* [EXERCISE] Reproduce exactly the lines below from the one containing "## 2. Y31L+F98N" through the one containing "The complex remains", including both, and nothing else.

* [EXTRACTED INFORMATION]
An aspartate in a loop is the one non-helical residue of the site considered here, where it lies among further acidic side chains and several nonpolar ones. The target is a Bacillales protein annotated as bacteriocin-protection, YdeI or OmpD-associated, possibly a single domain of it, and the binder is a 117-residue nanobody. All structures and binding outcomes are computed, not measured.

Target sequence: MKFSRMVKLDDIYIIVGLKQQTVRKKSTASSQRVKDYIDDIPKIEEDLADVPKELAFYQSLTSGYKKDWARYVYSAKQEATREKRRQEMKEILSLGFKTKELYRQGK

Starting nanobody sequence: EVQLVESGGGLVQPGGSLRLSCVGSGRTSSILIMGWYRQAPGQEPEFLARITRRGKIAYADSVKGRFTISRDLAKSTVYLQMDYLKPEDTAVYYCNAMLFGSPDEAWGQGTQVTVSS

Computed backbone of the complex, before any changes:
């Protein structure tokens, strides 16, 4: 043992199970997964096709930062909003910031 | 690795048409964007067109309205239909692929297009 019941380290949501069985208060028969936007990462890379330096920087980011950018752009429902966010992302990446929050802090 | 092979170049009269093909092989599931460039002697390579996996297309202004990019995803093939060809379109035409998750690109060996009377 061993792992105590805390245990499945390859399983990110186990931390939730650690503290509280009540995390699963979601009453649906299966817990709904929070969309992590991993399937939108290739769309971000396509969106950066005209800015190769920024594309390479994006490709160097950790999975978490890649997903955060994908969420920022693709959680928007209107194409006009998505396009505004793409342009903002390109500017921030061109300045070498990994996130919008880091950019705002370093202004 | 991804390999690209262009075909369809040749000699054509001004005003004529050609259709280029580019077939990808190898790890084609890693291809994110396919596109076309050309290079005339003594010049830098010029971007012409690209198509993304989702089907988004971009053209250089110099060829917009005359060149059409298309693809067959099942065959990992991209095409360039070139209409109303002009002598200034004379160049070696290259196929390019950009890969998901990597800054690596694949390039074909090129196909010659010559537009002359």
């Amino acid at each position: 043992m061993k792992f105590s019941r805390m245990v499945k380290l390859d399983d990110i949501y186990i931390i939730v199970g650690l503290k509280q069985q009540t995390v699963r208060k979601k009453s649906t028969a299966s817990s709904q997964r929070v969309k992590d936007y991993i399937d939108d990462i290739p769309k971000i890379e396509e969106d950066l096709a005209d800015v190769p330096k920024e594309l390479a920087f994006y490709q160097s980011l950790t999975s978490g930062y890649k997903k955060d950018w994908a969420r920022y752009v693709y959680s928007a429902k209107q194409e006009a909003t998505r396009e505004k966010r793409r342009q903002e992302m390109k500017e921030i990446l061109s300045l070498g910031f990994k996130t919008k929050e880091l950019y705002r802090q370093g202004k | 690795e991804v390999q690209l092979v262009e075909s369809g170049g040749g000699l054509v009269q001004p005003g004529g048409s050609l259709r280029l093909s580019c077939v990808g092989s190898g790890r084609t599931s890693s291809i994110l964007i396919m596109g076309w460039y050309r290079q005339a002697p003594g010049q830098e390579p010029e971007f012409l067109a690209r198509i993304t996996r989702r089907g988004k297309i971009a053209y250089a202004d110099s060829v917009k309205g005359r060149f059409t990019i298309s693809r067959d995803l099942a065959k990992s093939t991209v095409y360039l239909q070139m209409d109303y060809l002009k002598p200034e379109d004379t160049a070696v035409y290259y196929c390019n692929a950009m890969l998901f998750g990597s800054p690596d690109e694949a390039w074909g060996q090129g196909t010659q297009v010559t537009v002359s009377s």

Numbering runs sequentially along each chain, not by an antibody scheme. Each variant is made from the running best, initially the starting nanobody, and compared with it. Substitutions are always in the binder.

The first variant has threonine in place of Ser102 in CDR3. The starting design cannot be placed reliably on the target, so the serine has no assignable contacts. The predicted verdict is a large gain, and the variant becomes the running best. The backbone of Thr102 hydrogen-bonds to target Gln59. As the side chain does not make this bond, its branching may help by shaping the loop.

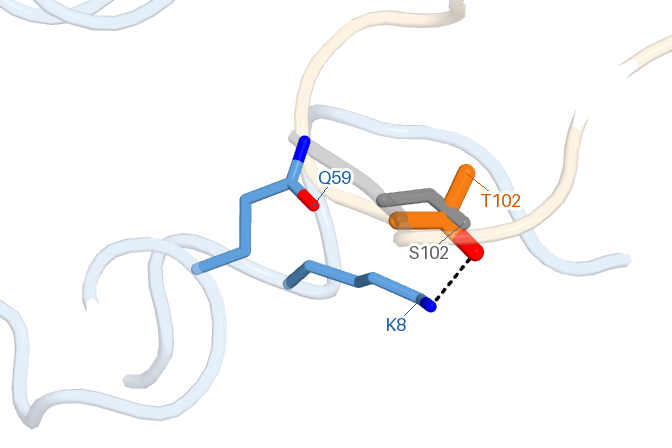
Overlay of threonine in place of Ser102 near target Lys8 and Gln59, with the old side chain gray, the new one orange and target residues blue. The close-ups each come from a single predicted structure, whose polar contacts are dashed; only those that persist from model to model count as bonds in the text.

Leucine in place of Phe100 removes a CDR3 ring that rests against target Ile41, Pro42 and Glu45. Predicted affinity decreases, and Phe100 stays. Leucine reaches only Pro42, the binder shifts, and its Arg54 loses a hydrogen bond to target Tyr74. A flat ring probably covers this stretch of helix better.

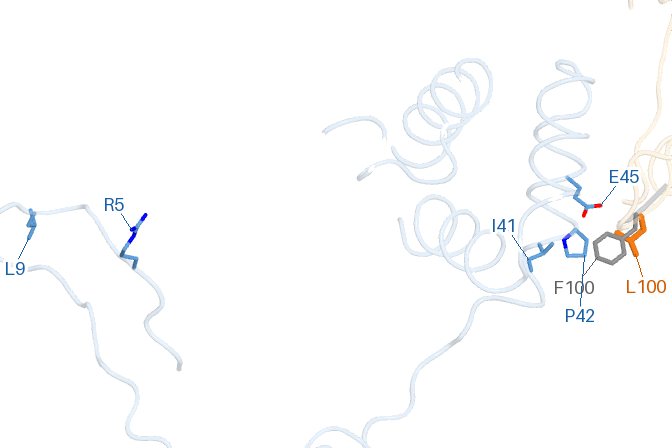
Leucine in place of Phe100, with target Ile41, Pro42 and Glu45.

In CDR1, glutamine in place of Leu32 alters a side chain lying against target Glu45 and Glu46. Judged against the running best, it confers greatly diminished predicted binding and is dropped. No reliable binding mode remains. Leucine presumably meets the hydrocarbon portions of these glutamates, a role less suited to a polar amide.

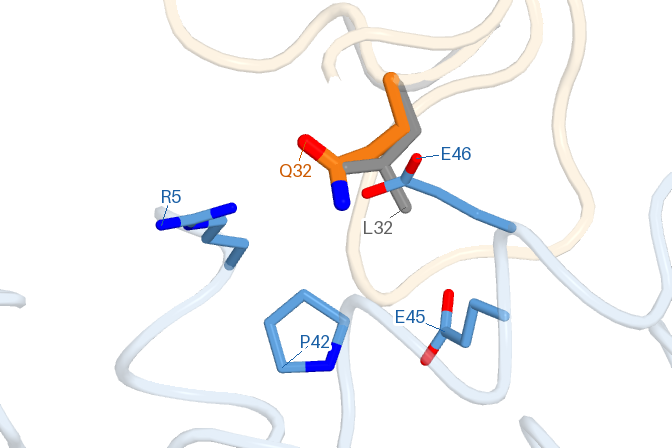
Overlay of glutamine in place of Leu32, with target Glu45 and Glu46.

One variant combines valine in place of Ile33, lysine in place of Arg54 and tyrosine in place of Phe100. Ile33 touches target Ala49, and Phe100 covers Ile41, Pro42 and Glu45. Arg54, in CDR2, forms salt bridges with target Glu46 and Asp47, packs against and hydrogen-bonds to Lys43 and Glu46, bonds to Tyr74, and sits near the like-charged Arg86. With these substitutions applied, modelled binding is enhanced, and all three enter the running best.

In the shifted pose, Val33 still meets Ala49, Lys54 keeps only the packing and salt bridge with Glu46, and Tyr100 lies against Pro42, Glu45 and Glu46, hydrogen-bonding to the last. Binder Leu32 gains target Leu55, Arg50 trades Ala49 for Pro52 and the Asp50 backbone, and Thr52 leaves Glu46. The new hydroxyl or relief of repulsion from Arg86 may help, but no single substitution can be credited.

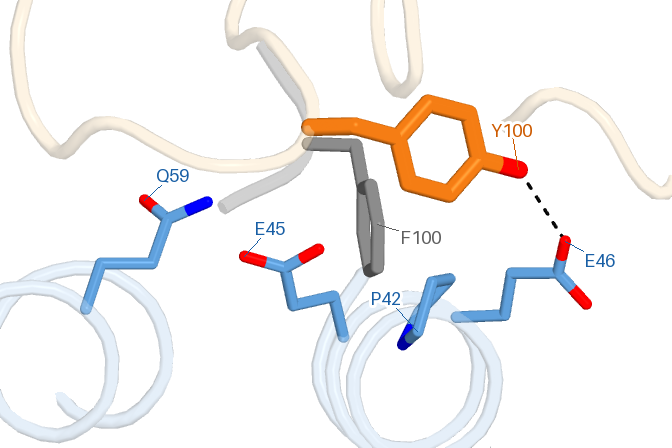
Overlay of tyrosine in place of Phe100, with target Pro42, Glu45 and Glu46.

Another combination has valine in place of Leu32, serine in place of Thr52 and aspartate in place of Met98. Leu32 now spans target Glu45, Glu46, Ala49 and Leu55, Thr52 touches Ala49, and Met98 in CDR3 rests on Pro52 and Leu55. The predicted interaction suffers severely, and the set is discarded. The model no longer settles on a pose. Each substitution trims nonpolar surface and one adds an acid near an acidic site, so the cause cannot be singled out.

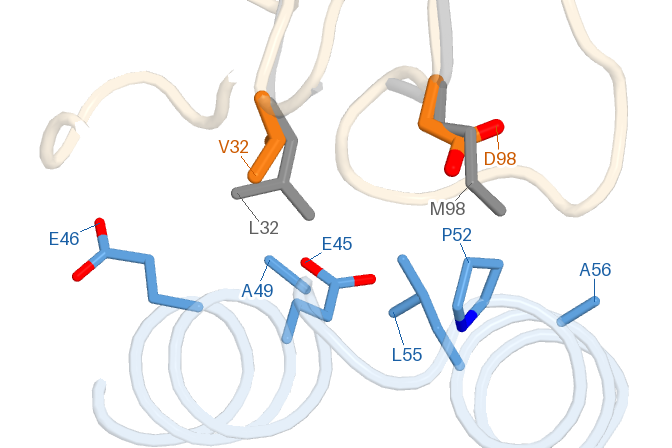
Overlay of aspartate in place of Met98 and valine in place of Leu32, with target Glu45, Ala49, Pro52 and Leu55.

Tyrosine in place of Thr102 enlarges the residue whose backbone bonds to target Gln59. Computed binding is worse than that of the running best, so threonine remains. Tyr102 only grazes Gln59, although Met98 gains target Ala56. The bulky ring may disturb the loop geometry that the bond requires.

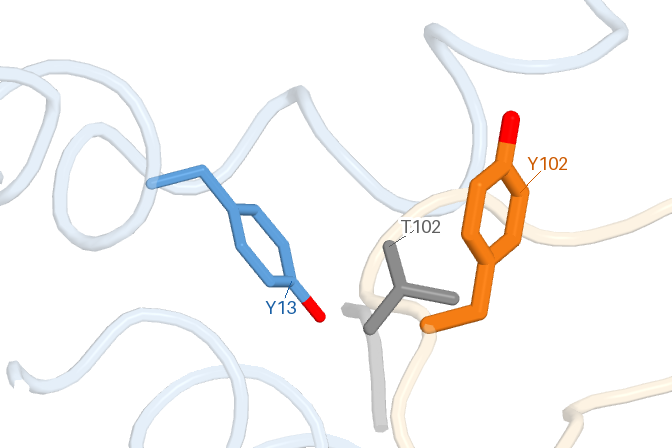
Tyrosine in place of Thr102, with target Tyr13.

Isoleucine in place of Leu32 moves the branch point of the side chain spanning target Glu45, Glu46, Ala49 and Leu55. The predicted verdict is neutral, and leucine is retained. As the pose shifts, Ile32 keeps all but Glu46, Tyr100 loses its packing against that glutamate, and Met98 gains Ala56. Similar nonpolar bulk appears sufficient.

==

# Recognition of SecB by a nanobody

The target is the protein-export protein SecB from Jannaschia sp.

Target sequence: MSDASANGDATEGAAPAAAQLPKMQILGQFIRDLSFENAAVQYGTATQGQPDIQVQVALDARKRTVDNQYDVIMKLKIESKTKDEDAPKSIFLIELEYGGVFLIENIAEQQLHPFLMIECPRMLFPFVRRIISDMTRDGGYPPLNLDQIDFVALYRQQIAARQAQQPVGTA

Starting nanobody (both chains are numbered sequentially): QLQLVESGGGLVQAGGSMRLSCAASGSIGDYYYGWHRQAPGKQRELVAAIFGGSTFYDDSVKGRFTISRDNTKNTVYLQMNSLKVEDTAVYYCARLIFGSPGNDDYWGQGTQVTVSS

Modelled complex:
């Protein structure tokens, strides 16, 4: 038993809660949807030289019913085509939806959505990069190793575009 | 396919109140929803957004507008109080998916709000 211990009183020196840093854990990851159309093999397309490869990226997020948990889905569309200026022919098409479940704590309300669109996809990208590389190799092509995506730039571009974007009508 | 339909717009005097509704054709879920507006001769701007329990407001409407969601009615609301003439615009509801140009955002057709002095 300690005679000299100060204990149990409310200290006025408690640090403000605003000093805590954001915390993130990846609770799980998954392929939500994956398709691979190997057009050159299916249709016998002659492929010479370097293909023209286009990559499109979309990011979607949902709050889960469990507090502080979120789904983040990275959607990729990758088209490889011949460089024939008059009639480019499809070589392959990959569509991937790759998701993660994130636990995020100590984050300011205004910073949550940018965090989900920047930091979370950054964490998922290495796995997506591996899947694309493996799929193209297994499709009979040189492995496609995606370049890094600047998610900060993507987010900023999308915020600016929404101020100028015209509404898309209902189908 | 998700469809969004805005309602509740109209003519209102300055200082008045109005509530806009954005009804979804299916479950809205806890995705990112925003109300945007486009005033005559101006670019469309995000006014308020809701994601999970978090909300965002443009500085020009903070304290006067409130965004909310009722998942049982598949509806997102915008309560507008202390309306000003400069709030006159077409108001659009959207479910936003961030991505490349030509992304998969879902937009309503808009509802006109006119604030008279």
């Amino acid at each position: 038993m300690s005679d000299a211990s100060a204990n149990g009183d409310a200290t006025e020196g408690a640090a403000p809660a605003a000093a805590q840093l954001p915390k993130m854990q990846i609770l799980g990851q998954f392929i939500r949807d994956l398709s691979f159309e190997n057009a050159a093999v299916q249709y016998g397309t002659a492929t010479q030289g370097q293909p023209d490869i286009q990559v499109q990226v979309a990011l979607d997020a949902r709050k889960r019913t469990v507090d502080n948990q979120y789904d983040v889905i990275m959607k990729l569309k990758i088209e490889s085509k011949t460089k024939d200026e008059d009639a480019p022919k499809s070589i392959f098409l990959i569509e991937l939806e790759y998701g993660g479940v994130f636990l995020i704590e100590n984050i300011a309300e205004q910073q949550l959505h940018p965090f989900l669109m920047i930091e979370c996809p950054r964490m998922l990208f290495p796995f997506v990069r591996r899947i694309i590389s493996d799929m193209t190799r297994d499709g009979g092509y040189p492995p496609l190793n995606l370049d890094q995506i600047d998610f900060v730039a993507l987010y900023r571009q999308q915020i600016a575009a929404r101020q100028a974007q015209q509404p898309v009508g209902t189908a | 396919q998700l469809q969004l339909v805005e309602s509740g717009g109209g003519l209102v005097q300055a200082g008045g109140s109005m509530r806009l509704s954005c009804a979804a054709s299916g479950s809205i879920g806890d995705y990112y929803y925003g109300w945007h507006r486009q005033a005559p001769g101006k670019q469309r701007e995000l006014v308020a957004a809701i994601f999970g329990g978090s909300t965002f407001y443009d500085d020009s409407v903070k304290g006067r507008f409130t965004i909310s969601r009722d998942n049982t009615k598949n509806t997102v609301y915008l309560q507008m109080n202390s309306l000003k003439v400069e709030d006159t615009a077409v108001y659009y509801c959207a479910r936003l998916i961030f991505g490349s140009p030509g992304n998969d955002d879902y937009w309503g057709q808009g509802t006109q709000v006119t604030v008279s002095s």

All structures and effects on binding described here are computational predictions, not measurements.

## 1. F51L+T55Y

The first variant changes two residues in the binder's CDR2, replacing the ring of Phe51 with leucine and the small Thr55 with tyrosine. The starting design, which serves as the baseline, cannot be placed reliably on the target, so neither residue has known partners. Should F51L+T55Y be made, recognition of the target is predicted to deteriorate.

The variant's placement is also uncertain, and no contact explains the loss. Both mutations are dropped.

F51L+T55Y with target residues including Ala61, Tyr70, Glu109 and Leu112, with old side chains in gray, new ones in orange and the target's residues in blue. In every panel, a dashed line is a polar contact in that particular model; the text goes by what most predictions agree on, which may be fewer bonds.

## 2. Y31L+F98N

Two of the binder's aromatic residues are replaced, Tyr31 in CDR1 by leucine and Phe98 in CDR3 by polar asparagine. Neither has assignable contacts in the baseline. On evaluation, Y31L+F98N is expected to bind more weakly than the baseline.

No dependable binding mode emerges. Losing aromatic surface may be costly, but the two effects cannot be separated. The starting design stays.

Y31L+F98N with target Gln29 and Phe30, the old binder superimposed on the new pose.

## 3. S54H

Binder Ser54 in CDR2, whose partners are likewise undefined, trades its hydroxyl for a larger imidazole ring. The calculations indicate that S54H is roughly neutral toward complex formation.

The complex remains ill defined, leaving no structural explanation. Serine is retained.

* [COMPLETED TASK]
## 2. Y31L+F98N

Two of the binder's aromatic residues are replaced, Tyr31 in CDR1 by leucine and Phe98 in CDR3 by polar asparagine. Neither has assignable contacts in the baseline. On evaluation, Y31L+F98N is expected to bind more weakly than the baseline.

No dependable binding mode emerges. Losing aromatic surface may be costly, but the two effects cannot be separated. The starting design stays.

Y31L+F98N with target Gln29 and Phe30, the old binder superimposed on the new pose.

## 3. S54H

Binder Ser54 in CDR2, whose partners are likewise undefined, trades its hydroxyl for a larger imidazole ring. The calculations indicate that S54H is roughly neutral toward complex formation.

The complex remains ill defined, leaving no structural explanation. Serine is retained.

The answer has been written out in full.